Stabilization of the cardiac membrane 
Calcium
Calcium directly antagonizes the toxic myocardial effects of hyperkalemia by reducing the threshold potential of cardiac myocytes leading to stabilization of the membrane potential, with or without changing the serum potassium concentration. [22] It is indicated when serum potassium concentration is > 6.5 mmol/L or when it is > 6.0 mmol/L with EKG changes. [23] Calcium for injection is available as the chloride or gluconate salt. Calcium gluconate is the preferred agent due to the potential for extravasation with calcium chloride. [24] The suggested dose of calcium gluconate is 1,000 mg (10 mL of a 10 % solution) infused over 2 to 3 minutes, with constant cardiac monitoring.
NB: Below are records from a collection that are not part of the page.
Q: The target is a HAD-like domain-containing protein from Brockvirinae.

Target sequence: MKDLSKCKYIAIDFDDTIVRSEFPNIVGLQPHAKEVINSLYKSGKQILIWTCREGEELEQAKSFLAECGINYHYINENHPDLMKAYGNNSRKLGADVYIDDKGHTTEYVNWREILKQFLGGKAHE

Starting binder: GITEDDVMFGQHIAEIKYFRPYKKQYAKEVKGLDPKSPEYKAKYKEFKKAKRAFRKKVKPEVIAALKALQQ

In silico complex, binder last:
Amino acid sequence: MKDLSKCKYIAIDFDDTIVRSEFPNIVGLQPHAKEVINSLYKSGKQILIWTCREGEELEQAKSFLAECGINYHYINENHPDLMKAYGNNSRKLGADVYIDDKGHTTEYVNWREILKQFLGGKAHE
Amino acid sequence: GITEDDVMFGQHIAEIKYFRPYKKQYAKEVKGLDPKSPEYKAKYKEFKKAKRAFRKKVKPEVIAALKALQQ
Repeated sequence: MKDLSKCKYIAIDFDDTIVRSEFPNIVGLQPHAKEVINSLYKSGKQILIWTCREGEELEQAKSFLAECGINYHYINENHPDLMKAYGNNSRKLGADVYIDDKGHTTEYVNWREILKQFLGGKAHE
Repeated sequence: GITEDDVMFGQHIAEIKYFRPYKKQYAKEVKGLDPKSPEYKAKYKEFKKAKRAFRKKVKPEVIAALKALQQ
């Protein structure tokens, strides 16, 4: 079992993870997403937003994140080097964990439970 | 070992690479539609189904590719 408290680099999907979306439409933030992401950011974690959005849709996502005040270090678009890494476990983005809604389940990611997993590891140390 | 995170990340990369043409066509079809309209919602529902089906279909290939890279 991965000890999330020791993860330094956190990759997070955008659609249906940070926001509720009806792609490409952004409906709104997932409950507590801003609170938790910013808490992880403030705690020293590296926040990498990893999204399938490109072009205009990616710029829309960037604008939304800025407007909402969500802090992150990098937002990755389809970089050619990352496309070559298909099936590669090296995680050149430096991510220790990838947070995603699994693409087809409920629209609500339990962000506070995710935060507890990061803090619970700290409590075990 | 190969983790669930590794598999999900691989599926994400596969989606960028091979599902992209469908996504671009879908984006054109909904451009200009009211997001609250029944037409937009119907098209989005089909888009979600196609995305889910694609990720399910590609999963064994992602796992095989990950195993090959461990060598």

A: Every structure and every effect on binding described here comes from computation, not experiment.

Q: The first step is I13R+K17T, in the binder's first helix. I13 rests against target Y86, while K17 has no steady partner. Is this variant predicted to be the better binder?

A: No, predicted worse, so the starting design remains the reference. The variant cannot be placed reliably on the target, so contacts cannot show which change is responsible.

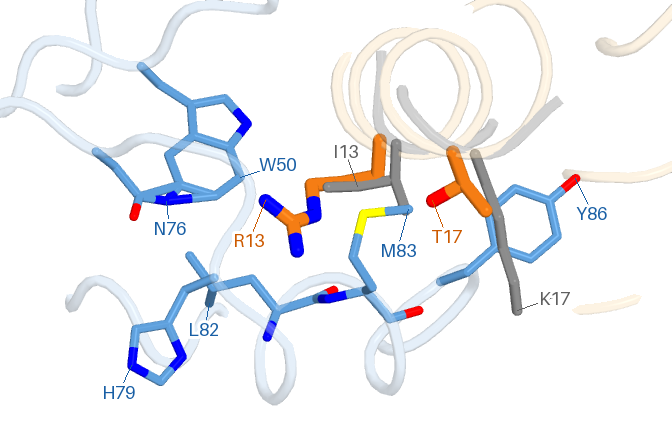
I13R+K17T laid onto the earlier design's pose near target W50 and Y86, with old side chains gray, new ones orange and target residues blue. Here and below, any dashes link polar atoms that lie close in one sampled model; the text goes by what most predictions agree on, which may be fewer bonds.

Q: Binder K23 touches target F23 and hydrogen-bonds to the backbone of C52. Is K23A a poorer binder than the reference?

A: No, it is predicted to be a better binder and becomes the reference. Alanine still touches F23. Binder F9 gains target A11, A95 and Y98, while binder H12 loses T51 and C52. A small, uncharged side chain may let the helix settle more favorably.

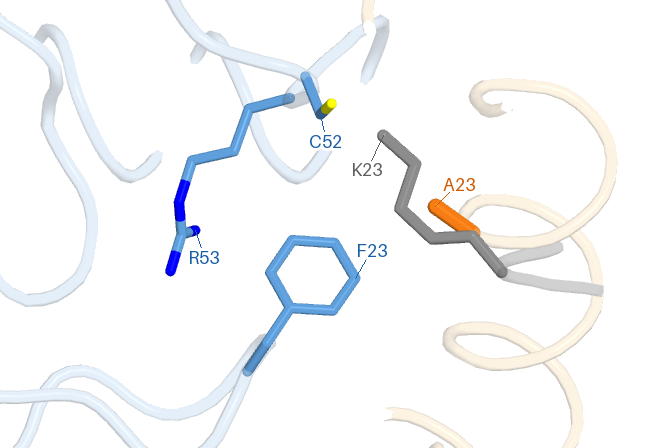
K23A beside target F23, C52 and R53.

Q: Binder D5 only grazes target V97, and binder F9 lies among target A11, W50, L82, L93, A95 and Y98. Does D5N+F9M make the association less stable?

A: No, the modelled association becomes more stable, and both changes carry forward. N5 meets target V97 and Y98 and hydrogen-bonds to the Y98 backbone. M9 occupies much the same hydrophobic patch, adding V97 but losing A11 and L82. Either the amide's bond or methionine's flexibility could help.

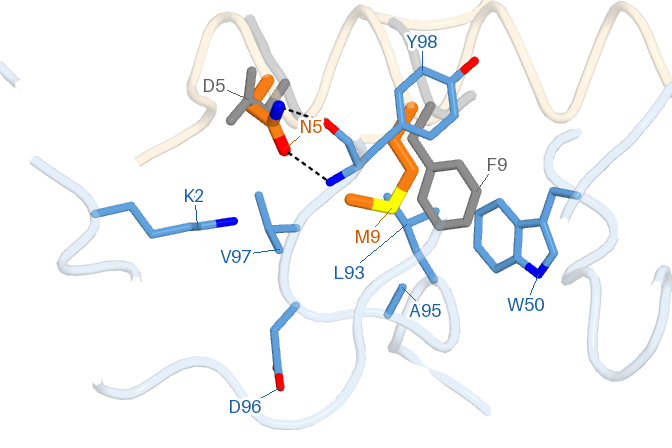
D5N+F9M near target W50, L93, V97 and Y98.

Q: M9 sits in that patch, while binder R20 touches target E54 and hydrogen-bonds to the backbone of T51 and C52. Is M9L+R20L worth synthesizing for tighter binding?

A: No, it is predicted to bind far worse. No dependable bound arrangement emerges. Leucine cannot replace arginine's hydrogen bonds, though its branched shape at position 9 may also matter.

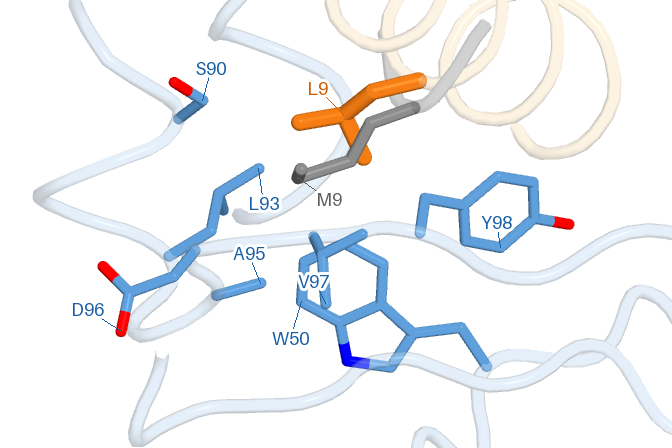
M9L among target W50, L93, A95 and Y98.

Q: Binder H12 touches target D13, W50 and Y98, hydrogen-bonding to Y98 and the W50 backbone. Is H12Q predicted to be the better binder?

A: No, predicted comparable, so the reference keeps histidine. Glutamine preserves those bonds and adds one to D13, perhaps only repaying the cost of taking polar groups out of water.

The dose can be repeated in 5 to 10 minutes if EKG changes persist. The use of intravenous calcium to treat arrhythmias in the setting of hyperkalemia is not based on robust evidence. It was shown to be effective in animal experiments and case reports. [25-27] However, administration of intravenous calcium is believed to be an important and life-saving approach in hyperkalemia with life-threatening EKG changes. [28 29] Peripheral vasodilation, hypotension, bradycardia, and arrhythmias are noted adverse reactions with intravenous calcium administration.[30]